[Collection entries]
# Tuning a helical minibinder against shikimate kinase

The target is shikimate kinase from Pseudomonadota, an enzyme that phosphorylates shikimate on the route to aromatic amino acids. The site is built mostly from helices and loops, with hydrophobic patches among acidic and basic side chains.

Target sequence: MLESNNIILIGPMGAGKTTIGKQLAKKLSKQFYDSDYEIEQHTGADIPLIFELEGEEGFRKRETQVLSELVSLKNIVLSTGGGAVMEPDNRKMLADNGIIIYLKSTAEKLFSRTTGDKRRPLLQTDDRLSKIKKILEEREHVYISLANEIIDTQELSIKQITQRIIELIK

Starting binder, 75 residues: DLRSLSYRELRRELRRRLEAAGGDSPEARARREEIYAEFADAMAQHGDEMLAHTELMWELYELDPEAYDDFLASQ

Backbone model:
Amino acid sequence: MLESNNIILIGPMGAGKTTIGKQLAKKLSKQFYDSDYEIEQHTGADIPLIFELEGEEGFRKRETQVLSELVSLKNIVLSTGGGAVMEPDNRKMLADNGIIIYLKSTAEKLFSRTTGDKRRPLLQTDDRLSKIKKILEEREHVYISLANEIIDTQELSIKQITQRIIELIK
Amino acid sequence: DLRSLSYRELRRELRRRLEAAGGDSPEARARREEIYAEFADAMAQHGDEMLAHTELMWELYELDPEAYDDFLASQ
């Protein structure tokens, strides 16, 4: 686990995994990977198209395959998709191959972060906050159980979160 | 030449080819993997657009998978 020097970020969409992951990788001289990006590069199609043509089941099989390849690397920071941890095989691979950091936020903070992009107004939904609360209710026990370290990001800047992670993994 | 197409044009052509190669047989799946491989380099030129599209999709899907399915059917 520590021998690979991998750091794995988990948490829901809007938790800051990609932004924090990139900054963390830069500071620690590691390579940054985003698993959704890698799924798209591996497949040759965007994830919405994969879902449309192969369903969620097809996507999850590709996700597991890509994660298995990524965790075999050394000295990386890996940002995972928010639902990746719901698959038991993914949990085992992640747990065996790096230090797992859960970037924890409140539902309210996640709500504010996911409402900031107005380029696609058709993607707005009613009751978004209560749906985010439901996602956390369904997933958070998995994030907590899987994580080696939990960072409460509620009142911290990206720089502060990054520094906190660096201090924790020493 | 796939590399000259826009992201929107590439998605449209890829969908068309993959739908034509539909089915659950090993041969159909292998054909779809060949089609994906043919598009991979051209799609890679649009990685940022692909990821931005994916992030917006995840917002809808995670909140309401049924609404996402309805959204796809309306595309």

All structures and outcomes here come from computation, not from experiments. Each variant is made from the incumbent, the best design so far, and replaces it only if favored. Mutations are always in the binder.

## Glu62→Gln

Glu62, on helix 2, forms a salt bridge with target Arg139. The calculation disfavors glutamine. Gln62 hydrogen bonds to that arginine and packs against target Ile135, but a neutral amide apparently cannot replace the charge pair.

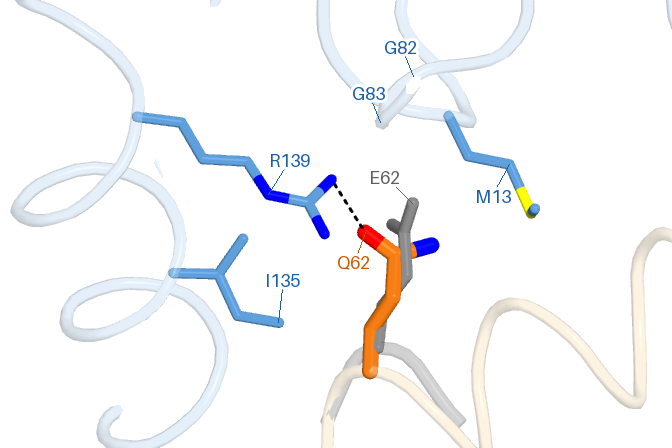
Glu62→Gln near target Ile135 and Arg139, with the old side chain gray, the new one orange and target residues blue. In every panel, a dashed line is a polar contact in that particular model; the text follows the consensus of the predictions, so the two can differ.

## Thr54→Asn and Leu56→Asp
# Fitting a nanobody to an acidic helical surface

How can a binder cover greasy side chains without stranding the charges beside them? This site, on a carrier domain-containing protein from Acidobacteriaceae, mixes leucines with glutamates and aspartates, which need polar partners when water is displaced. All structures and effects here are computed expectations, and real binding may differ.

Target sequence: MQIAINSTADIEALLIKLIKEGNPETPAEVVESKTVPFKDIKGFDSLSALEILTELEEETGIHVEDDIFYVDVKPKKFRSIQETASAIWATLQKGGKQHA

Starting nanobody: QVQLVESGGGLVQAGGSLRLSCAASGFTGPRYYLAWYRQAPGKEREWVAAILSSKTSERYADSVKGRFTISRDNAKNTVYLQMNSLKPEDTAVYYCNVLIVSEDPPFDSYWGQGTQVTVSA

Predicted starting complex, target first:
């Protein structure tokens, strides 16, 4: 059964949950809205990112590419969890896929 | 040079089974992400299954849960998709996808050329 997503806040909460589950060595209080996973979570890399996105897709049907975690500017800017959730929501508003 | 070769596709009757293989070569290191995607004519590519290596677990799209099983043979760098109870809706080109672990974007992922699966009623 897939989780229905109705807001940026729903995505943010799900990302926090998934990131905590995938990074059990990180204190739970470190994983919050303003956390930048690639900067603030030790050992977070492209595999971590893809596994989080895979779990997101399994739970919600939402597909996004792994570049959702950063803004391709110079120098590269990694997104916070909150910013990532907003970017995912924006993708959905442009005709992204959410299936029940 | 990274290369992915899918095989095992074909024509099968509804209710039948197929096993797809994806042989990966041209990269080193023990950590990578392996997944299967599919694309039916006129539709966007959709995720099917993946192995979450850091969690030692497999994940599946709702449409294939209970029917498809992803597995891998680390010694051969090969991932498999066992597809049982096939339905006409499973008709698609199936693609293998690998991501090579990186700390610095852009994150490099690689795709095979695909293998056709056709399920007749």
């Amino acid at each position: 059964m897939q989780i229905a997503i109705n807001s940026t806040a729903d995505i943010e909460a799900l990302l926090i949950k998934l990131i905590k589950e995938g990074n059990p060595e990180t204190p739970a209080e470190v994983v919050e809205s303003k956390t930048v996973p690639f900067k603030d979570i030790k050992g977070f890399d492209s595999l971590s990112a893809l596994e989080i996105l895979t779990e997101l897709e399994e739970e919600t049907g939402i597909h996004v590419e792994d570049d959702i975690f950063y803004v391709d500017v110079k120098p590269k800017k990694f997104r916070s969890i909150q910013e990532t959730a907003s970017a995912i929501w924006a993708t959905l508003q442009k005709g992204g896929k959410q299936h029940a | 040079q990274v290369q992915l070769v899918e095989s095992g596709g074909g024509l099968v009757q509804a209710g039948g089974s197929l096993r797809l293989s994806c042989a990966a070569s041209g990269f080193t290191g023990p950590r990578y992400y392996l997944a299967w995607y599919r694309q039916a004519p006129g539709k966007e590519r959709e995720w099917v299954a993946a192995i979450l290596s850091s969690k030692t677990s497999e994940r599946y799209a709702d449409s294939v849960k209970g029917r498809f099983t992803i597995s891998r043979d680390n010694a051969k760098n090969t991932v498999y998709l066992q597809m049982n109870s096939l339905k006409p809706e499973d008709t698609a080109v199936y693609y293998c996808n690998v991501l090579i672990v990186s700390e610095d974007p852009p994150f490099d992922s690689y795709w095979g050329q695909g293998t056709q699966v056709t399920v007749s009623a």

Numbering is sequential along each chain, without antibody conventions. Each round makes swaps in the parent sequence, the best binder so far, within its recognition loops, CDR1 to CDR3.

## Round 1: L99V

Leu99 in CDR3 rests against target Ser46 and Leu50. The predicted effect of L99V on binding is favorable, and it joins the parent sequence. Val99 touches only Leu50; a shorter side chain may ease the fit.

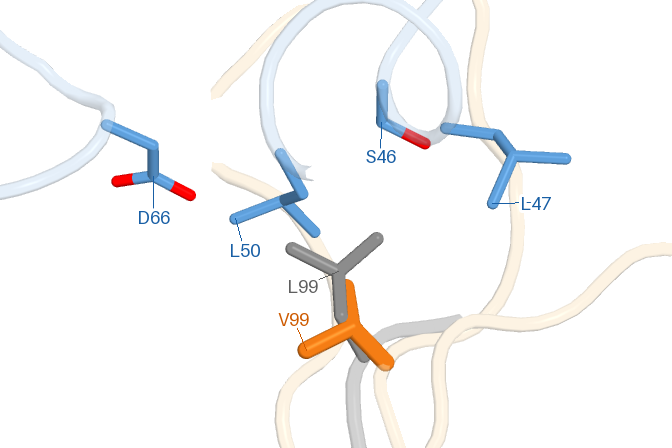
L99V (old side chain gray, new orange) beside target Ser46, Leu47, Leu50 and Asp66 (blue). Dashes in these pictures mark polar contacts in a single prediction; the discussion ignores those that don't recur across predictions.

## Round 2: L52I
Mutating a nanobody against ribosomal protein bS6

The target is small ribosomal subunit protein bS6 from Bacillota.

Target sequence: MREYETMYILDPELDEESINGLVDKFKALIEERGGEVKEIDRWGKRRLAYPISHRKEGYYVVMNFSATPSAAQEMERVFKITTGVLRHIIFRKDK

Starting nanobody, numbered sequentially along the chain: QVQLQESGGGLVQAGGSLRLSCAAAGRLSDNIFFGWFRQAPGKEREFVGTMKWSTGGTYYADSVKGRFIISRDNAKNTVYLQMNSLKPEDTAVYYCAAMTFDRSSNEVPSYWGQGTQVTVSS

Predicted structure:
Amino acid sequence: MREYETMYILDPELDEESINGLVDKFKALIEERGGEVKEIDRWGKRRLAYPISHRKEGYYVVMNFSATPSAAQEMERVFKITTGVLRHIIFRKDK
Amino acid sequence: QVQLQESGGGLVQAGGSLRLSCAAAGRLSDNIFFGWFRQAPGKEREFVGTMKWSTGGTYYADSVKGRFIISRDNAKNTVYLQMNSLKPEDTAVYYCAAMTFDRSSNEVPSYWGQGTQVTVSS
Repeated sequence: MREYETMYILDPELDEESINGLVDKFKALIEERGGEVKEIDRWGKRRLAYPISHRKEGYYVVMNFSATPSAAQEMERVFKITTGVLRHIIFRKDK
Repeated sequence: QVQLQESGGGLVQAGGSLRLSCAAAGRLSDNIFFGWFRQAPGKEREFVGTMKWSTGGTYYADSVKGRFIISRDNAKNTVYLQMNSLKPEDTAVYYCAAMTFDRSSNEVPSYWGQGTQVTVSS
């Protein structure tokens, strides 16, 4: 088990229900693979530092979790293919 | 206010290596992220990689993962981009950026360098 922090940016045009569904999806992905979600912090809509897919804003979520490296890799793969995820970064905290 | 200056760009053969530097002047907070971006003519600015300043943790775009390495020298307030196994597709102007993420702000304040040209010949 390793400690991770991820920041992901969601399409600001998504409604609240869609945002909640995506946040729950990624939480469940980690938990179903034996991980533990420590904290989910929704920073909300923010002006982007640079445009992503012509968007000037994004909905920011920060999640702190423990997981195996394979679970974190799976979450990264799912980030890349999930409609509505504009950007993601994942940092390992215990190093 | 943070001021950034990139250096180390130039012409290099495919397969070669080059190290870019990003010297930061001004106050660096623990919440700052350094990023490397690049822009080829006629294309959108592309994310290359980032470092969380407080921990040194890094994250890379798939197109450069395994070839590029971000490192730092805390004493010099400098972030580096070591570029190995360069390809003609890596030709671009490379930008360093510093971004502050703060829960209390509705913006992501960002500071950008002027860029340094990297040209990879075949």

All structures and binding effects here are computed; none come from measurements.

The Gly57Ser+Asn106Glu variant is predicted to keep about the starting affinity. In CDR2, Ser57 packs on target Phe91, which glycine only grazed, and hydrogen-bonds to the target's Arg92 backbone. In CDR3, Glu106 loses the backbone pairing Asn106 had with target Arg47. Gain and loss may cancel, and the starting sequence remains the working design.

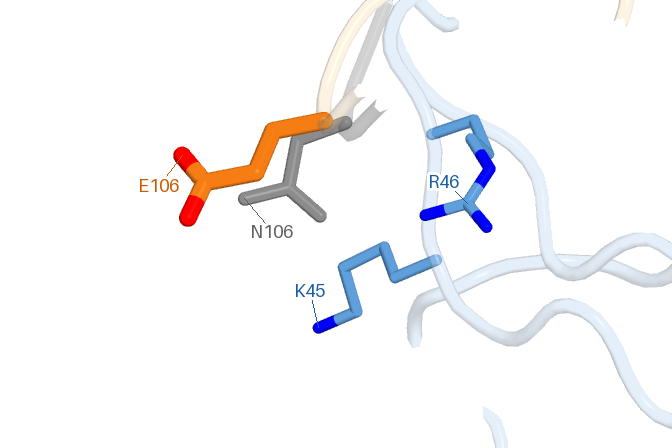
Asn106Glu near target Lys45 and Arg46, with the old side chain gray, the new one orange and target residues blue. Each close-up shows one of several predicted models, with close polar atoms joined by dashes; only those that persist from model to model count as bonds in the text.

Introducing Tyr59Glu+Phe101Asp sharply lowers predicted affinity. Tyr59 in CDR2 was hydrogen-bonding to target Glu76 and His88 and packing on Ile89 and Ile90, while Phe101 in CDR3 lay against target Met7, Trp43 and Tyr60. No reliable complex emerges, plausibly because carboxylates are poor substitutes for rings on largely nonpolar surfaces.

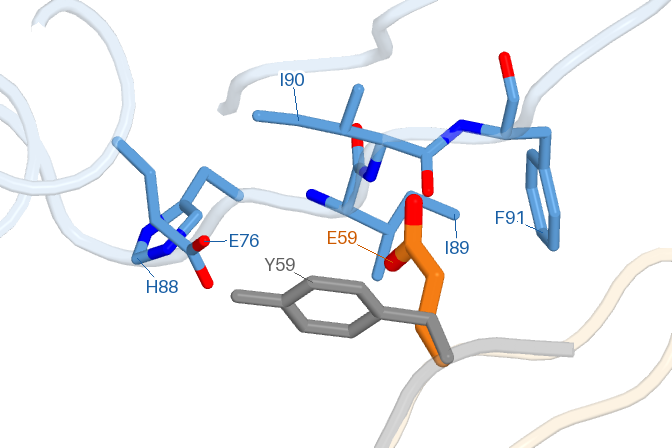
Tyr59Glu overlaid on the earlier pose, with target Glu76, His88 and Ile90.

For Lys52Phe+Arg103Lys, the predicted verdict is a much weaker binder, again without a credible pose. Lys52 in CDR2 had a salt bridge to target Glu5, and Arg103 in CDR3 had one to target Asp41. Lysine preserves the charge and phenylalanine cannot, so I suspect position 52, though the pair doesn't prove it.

Task description >>
What the task asks for is a word-for-word repeat of the lines above, from the first through the one containing "The target is shikimate".

Answer section >>
# Tuning a helical minibinder against shikimate kinase

The target is shikimate kinase from Pseudomonadota, an enzyme that phosphorylates shikimate on the route to aromatic amino acids. The site is built mostly from helices and loops, with hydrophobic patches among acidic and basic side chains.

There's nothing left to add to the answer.